◆ WORK INSTRUCTIONS ◆
Filter task. Return each line of the material that holds the string "contacts".

◆ PROVIDED DATA ◆
BEGIN

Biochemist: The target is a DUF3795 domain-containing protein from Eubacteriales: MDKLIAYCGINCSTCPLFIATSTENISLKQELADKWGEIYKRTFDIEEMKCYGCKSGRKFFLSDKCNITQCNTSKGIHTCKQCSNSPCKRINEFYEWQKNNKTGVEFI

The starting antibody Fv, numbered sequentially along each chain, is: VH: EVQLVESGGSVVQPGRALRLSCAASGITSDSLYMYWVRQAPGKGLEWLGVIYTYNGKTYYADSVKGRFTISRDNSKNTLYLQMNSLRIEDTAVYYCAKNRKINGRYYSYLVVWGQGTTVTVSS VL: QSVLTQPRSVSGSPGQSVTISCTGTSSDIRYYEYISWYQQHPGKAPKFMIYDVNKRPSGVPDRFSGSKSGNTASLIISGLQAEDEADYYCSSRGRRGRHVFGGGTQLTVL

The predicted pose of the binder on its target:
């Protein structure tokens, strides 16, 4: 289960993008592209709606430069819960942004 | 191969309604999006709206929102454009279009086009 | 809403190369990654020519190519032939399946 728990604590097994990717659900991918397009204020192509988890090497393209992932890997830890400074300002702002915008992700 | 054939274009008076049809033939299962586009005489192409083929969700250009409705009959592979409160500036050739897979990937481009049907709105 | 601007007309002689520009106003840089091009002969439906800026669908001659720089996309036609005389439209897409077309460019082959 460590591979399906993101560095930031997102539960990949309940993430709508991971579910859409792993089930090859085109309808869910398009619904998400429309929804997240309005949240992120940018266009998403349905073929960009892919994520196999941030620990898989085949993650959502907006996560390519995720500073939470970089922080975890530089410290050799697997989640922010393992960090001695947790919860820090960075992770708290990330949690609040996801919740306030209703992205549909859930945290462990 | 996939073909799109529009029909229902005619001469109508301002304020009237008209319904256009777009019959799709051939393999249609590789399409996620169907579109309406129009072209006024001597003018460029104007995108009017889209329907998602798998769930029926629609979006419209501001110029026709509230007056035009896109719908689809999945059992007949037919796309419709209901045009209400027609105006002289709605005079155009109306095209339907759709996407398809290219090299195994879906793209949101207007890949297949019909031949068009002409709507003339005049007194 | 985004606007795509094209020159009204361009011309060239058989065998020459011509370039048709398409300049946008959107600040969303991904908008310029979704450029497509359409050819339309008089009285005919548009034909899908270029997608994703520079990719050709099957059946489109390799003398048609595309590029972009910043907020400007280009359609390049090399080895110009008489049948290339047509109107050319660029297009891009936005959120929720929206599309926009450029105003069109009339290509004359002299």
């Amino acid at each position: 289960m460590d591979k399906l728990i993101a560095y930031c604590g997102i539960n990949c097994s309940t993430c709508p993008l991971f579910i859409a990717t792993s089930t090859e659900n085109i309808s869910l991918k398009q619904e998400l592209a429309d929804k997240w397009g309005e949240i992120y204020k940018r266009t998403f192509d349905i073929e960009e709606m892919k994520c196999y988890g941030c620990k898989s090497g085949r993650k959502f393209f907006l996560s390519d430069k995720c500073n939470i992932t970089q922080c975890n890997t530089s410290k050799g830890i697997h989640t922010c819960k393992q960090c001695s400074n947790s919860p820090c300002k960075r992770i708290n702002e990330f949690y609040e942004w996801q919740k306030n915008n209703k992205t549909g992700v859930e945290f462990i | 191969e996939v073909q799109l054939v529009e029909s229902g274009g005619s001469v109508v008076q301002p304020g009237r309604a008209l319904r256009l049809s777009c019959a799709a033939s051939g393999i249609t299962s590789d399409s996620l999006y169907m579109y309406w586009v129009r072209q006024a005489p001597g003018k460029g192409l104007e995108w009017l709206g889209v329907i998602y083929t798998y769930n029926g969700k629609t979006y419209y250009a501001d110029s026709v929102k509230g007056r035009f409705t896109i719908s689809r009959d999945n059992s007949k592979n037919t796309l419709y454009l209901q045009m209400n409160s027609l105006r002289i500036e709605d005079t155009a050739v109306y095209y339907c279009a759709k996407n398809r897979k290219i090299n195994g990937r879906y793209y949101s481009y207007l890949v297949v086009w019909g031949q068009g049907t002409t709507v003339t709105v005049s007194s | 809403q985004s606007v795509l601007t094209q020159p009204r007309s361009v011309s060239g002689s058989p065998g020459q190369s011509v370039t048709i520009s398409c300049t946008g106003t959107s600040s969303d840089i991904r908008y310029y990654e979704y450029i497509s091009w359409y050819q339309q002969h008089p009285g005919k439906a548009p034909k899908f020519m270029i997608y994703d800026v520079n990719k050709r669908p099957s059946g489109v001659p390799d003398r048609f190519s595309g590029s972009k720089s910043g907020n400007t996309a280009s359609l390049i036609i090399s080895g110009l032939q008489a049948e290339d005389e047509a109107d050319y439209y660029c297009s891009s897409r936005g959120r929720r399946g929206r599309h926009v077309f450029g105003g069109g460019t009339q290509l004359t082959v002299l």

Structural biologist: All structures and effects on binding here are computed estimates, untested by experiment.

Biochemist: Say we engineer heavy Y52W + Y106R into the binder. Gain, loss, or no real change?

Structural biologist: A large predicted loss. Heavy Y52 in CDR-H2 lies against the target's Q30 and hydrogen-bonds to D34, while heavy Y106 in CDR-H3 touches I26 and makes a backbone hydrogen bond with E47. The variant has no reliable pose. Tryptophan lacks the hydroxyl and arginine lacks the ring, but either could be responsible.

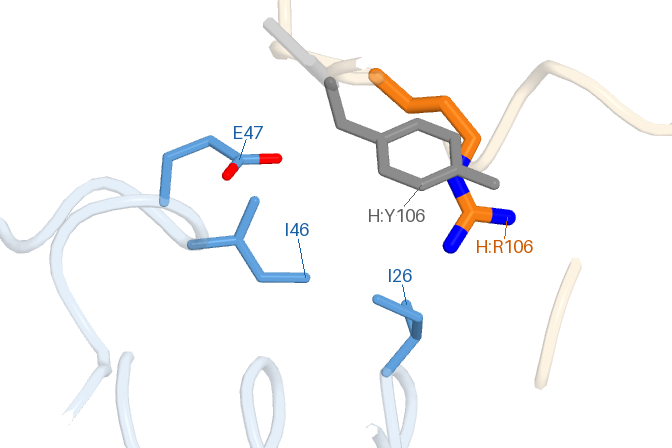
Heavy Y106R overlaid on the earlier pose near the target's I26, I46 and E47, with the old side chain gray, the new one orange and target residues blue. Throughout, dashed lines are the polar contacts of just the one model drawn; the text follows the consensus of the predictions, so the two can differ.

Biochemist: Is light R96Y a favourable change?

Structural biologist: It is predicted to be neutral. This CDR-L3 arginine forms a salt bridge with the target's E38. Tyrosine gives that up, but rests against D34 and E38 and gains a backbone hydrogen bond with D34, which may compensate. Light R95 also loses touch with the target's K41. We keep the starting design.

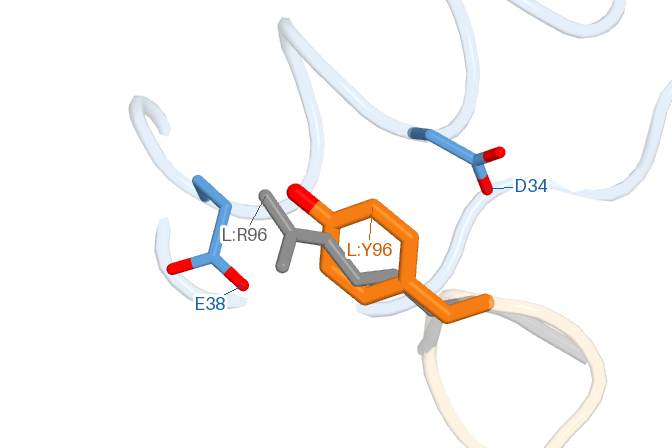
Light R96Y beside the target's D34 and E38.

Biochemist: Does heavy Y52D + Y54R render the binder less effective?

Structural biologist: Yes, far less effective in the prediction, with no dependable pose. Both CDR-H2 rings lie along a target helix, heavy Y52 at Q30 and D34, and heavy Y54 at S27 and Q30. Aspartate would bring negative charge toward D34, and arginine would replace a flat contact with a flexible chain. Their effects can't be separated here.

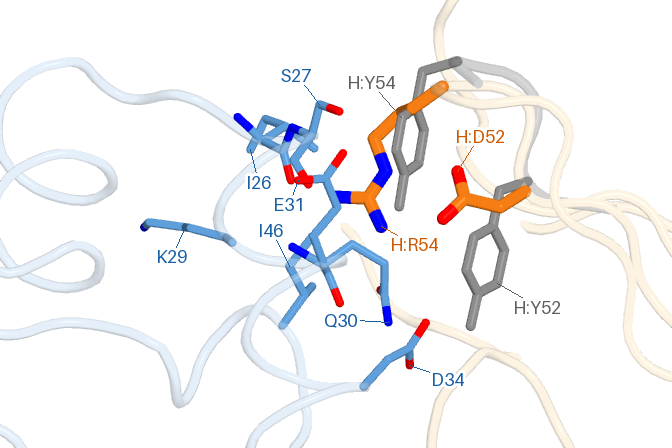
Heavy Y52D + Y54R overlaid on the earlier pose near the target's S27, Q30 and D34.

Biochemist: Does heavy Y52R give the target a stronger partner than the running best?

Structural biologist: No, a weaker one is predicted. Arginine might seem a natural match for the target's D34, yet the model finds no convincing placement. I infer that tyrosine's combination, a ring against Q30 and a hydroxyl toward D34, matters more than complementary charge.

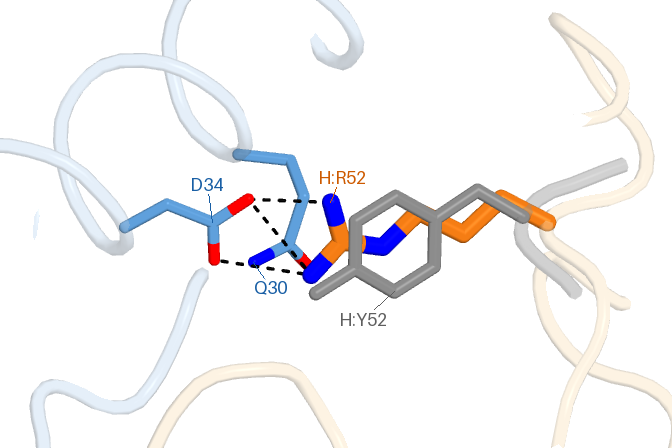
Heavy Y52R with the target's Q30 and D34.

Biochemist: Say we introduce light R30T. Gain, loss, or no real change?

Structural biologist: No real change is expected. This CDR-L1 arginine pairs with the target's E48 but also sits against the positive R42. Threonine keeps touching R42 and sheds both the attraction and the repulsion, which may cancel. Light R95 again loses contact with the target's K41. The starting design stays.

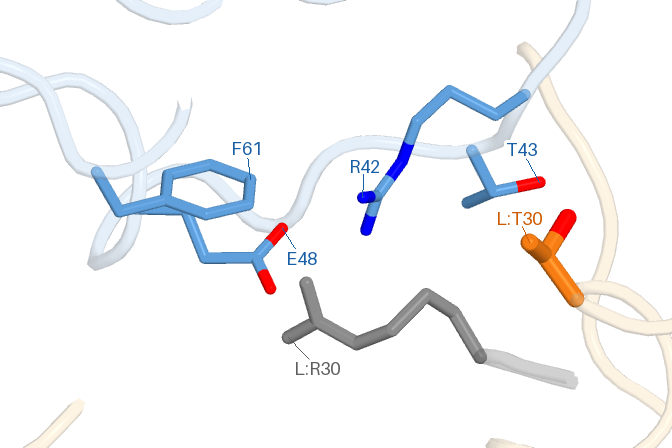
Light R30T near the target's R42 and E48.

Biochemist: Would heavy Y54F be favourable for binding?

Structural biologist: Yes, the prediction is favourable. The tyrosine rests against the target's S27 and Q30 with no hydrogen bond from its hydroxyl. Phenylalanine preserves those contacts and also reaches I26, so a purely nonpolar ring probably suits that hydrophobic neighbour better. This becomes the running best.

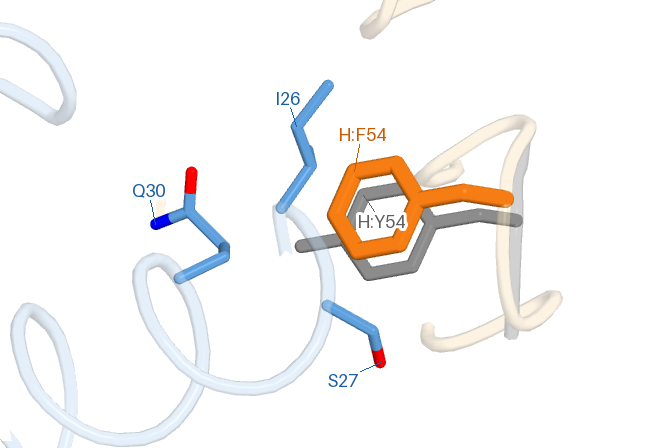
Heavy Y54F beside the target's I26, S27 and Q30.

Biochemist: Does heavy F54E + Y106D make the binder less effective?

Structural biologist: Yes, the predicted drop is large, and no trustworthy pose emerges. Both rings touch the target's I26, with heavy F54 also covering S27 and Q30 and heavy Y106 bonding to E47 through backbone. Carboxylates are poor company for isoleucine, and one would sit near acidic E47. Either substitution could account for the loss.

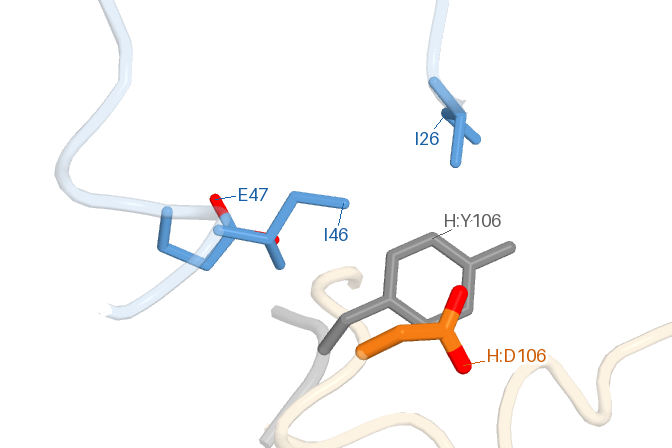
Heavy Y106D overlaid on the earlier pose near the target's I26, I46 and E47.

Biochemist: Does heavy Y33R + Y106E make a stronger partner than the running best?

END

◆ ANSWER ◆
Heavy Y106R overlaid on the earlier pose near the target's I26, I46 and E47, with the old side chain gray, the new one orange and target residues blue. Throughout, dashed lines are the polar contacts of just the one model drawn; the text follows the consensus of the predictions, so the two can differ.
Structural biologist: Yes, the prediction is favourable. The tyrosine rests against the target's S27 and Q30 with no hydrogen bond from its hydroxyl. Phenylalanine preserves those contacts and also reaches I26, so a purely nonpolar ring probably suits that hydrophobic neighbour better. This becomes the running best.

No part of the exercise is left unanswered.